• What you will do
Every line in the records below with the string "predicted" is to be copied out.

• Exercise data
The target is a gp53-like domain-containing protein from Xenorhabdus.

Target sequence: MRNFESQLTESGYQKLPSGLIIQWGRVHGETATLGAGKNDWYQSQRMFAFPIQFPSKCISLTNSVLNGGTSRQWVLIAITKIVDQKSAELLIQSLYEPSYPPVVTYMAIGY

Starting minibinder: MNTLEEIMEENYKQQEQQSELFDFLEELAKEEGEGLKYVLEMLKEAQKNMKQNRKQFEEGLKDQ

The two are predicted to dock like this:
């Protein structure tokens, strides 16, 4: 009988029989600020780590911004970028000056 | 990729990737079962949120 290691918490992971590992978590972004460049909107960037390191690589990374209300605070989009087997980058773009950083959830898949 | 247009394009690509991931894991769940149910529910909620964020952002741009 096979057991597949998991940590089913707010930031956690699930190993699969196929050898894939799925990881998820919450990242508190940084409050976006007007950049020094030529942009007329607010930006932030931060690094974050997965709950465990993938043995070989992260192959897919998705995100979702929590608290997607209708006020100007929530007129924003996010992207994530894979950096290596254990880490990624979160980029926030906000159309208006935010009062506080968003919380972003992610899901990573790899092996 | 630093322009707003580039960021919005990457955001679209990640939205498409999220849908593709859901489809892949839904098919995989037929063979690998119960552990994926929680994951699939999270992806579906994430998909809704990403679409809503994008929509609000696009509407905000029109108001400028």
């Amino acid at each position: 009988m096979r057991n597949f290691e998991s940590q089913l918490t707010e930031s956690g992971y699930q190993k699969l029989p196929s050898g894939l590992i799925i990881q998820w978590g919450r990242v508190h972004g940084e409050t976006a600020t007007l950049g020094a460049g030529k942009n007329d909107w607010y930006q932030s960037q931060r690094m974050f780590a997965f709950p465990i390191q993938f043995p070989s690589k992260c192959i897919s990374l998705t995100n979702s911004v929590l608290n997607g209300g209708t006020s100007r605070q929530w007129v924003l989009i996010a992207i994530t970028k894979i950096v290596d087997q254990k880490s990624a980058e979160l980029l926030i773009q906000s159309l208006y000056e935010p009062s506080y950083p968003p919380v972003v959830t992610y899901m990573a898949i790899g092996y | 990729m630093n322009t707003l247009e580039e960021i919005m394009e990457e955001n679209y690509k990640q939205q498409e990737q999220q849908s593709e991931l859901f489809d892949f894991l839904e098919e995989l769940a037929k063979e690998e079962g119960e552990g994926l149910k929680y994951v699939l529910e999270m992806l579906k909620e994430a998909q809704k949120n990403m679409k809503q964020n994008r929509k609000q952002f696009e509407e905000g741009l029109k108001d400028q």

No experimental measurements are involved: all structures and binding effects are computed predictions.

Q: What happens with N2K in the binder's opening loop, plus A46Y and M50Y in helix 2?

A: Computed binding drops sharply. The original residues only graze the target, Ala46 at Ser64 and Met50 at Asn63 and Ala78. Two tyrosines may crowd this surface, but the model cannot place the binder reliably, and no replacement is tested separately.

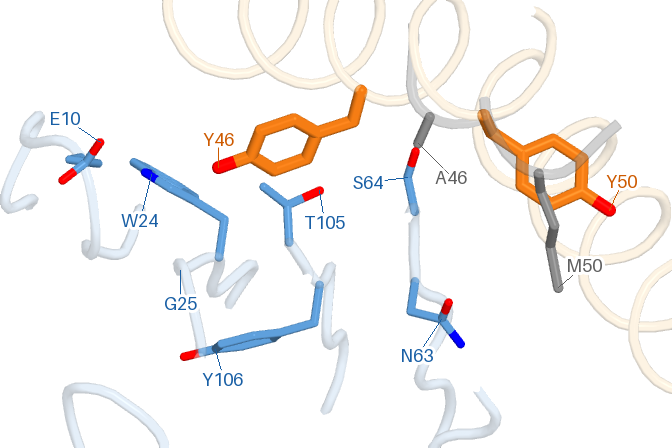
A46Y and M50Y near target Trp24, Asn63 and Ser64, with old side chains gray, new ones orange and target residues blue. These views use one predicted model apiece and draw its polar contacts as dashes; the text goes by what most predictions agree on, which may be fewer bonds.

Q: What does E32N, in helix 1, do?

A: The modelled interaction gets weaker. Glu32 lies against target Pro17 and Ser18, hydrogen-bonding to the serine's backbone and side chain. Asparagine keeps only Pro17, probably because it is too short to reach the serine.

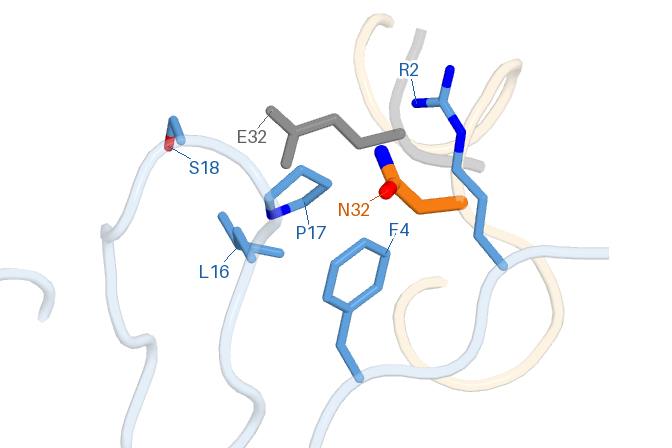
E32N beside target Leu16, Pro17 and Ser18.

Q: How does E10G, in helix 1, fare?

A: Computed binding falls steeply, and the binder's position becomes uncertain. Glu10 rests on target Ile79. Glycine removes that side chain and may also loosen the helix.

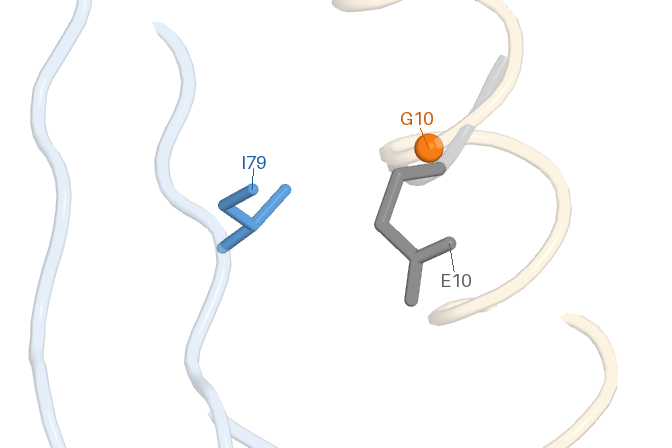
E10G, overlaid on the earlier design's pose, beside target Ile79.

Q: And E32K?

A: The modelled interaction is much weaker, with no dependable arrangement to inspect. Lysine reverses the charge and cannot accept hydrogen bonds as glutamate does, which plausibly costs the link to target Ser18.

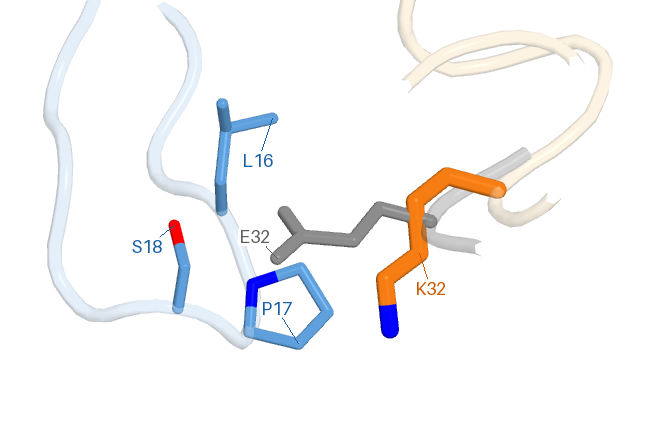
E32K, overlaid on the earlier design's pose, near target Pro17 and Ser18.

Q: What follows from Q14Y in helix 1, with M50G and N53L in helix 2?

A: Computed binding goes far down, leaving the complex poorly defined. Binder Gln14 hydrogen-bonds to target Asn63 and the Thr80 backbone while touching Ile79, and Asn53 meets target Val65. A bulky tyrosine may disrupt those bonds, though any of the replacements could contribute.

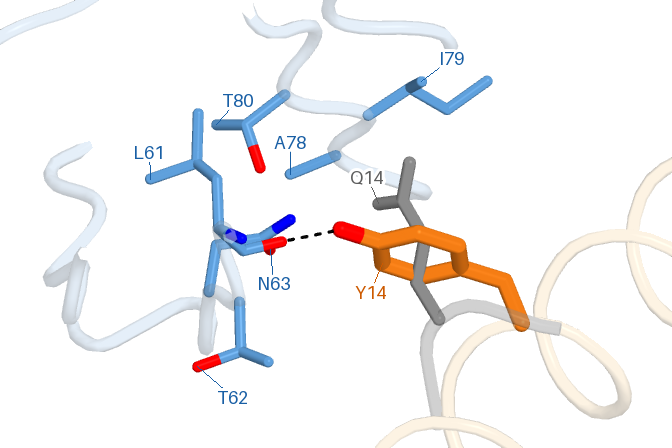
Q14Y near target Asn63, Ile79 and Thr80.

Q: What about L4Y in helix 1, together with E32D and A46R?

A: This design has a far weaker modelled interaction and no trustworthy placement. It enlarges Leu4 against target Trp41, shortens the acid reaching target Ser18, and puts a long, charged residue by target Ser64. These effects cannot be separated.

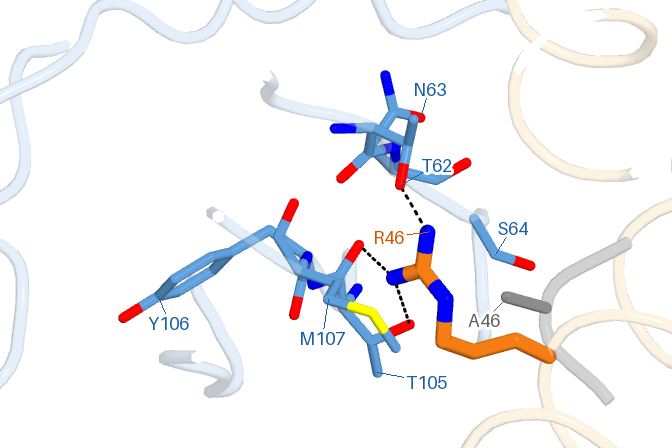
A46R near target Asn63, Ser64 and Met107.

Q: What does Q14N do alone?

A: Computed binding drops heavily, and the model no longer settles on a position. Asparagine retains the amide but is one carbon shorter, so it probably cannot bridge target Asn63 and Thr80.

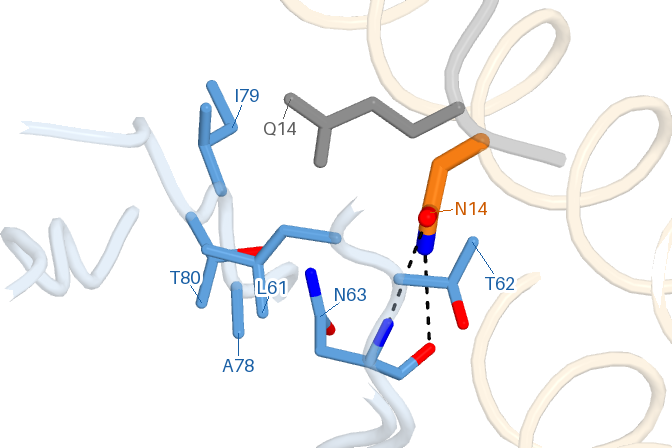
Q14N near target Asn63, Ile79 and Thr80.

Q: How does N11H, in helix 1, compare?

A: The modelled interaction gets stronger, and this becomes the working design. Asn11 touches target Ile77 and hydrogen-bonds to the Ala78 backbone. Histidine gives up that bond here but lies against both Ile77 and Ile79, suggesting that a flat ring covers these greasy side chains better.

• Reply to the exercise
The two are predicted to dock like this:
A46Y and M50Y near target Trp24, Asn63 and Ser64, with old side chains gray, new ones orange and target residues blue. These views use one predicted model apiece and draw its polar contacts as dashes; the text goes by what most predictions agree on, which may be fewer bonds.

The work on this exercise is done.